Saved data entries:

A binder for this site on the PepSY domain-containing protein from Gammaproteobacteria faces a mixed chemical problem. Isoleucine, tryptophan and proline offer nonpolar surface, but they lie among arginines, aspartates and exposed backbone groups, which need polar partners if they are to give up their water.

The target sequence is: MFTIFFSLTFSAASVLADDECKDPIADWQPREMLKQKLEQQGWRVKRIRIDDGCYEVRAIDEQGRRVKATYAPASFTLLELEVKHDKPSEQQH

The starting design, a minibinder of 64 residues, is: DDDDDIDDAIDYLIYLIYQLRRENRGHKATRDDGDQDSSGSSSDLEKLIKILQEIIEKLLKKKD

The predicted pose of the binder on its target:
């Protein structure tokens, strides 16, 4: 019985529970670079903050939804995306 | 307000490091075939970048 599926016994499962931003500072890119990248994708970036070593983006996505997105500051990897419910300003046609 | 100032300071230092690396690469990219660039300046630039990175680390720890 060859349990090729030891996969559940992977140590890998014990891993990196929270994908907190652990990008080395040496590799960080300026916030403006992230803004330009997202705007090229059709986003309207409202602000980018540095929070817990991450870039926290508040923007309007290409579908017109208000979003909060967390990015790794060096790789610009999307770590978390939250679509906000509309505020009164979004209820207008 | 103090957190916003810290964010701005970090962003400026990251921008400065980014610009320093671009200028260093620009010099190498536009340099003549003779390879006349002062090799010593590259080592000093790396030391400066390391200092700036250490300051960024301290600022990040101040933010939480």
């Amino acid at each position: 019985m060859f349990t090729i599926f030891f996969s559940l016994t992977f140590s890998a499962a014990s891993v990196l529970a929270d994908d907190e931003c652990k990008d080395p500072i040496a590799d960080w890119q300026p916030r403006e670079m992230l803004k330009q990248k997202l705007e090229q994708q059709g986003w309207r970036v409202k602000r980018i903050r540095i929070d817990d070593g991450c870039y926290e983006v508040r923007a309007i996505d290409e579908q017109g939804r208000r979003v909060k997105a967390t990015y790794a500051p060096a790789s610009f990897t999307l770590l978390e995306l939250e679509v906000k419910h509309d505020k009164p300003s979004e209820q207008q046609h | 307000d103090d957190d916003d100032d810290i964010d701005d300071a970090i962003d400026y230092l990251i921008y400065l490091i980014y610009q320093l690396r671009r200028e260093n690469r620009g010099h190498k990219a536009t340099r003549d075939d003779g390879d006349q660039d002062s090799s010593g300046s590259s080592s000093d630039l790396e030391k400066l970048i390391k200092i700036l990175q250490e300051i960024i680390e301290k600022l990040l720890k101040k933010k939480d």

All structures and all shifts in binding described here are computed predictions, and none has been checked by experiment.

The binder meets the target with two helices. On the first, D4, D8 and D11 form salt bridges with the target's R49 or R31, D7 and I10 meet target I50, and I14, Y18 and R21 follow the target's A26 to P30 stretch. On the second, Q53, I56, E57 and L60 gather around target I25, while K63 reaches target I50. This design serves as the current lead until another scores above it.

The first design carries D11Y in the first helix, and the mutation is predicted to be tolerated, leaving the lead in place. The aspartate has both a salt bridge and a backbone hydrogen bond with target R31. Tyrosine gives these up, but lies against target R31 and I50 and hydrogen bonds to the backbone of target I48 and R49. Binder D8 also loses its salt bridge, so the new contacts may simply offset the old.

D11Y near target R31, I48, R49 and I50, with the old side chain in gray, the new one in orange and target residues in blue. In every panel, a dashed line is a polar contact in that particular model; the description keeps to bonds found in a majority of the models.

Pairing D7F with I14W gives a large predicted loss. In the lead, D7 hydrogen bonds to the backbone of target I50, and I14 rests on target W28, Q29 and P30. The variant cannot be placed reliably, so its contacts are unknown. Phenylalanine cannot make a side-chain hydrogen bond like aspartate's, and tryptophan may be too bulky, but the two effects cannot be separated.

--

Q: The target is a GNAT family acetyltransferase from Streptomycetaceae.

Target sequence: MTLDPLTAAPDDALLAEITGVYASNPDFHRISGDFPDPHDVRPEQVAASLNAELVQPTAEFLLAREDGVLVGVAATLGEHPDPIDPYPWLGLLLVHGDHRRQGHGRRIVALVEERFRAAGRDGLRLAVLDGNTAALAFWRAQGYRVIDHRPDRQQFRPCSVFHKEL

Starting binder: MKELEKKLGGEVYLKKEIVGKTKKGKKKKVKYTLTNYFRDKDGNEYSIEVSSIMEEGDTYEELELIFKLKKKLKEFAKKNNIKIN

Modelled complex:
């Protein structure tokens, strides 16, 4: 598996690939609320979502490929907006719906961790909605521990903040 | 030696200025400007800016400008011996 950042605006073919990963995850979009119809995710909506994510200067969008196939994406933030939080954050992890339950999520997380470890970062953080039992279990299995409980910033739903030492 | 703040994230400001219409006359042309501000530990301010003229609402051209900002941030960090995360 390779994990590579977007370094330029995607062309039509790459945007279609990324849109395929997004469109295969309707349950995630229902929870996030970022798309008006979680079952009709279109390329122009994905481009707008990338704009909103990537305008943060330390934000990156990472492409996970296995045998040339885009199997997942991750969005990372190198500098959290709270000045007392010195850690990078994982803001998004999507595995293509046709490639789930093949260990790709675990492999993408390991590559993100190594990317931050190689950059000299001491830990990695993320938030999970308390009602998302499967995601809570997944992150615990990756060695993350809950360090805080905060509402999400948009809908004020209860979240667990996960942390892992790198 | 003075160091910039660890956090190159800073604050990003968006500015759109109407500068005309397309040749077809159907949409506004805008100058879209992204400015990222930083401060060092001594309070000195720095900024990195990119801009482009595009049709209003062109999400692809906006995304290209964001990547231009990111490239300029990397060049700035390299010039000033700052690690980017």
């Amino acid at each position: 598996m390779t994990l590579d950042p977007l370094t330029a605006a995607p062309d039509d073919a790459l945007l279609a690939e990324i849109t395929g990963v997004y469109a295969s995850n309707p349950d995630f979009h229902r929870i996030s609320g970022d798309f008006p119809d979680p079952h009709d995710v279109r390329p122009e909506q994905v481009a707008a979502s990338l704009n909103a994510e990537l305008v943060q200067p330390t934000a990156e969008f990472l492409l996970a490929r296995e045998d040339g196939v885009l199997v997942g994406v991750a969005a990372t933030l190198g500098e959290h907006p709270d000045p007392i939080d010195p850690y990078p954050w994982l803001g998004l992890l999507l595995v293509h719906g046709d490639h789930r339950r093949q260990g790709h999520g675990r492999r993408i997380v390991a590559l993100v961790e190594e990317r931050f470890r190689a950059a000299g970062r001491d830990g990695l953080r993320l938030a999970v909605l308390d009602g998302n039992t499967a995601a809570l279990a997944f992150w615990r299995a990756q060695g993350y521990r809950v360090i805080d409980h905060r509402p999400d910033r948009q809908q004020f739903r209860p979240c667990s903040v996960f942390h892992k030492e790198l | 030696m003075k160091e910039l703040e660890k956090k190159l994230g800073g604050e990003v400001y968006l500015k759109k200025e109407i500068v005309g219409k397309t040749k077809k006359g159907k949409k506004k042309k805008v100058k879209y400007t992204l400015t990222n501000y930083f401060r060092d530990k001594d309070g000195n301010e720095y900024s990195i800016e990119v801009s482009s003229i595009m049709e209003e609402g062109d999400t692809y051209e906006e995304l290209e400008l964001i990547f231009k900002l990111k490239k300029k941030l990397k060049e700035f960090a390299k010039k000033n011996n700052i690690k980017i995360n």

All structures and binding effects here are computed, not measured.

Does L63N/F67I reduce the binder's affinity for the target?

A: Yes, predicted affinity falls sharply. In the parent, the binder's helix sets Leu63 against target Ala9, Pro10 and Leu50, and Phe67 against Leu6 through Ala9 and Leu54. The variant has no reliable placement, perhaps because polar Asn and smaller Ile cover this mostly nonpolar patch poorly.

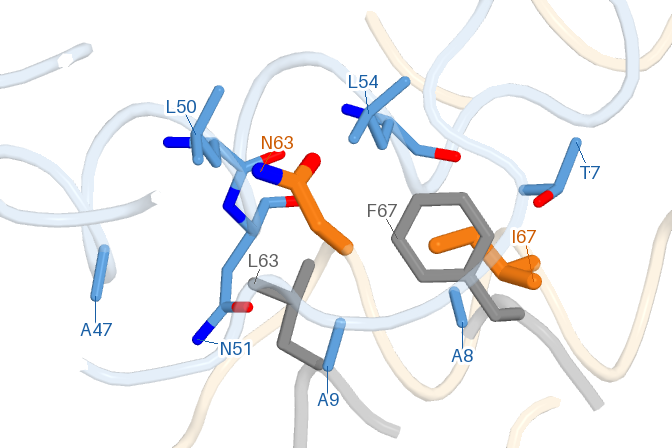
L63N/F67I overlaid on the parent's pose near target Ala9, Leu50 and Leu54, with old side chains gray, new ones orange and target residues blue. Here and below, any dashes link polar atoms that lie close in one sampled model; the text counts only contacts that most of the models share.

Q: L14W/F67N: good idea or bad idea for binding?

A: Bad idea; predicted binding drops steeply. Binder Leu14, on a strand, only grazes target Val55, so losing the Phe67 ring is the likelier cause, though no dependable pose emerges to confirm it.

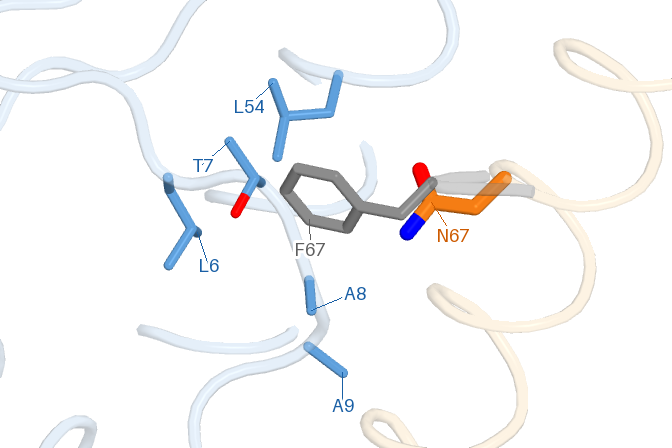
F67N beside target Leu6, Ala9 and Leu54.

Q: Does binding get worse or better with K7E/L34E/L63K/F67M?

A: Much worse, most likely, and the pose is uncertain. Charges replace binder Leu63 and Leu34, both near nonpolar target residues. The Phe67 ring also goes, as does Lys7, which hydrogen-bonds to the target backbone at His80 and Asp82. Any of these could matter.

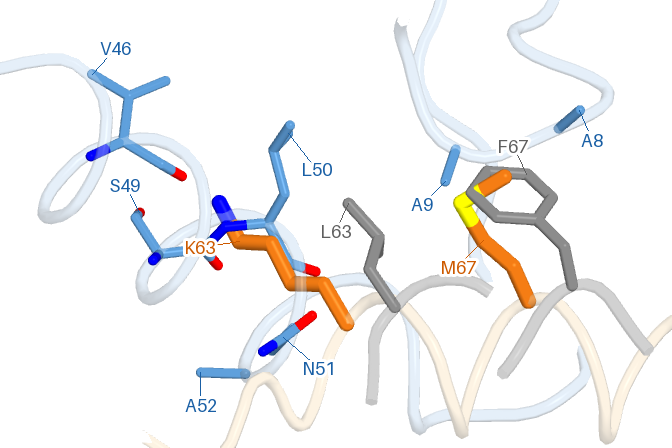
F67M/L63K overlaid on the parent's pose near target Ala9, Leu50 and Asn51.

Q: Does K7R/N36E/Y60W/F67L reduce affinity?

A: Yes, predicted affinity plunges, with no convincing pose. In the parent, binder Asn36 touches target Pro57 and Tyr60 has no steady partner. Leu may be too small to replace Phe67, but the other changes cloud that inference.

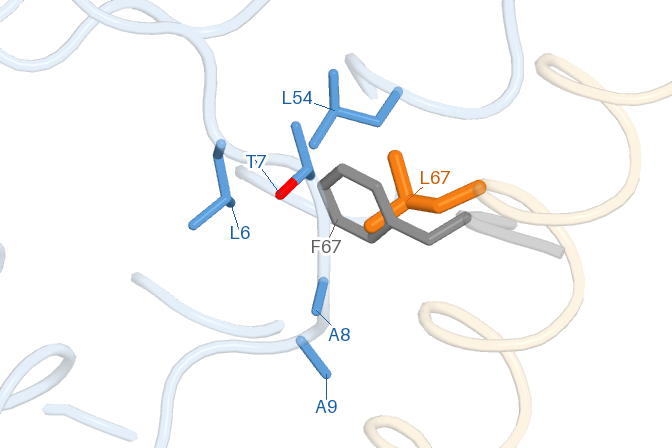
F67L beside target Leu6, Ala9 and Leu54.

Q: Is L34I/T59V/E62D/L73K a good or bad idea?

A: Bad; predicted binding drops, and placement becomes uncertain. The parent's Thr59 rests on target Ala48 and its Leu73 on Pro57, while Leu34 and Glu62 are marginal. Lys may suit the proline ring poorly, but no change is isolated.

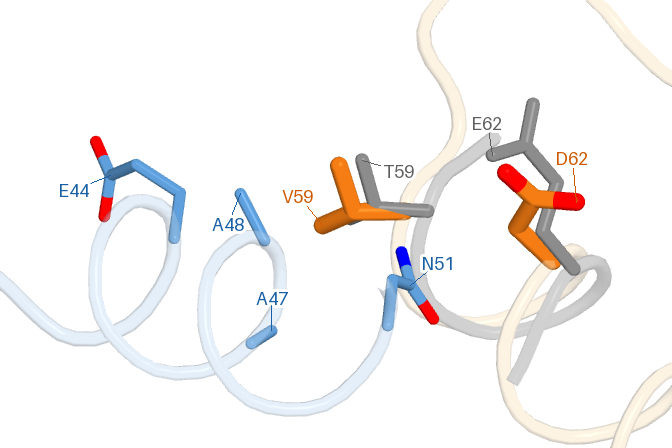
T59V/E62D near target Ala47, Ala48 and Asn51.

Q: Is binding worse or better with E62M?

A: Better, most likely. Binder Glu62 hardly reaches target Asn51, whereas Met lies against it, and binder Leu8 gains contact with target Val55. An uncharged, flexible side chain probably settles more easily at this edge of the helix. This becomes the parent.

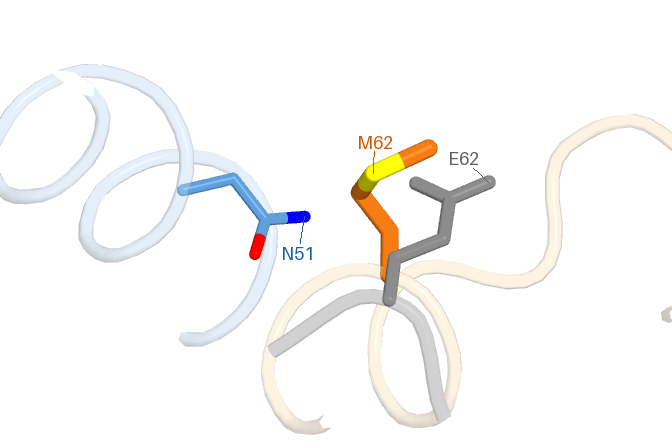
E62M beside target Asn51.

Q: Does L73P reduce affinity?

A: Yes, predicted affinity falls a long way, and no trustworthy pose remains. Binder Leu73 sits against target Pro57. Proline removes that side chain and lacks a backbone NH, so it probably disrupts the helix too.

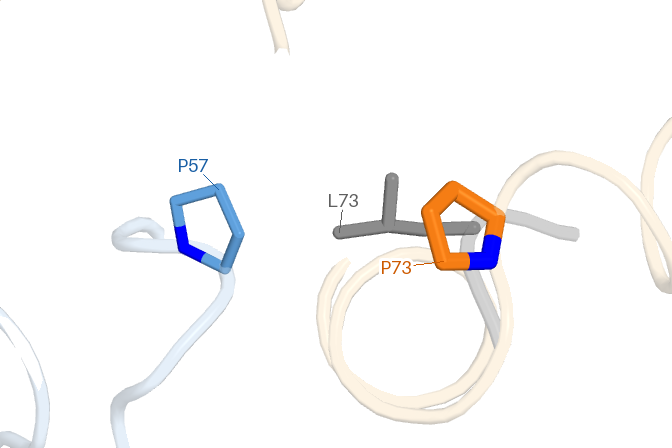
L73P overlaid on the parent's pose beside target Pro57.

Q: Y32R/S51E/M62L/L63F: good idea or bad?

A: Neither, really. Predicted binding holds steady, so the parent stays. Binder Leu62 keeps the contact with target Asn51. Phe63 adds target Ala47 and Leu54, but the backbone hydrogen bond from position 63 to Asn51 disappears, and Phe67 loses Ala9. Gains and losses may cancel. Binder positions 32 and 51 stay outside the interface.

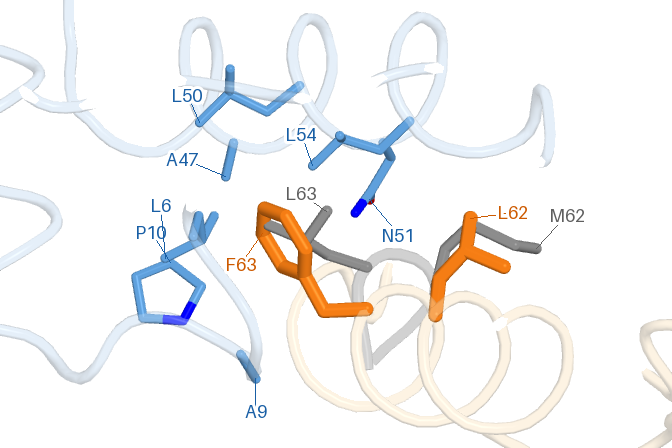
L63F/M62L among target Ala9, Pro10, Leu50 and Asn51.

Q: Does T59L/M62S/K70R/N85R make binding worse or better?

» YOUR ASSIGNMENT
Each line of the data in which the string "among" appears needs to be copied.

» TASK ANSWER
A binder for this site on the PepSY domain-containing protein from Gammaproteobacteria faces a mixed chemical problem. Isoleucine, tryptophan and proline offer nonpolar surface, but they lie among arginines, aspartates and exposed backbone groups, which need polar partners if they are to give up their water.
L63F/M62L among target Ala9, Pro10, Leu50 and Asn51.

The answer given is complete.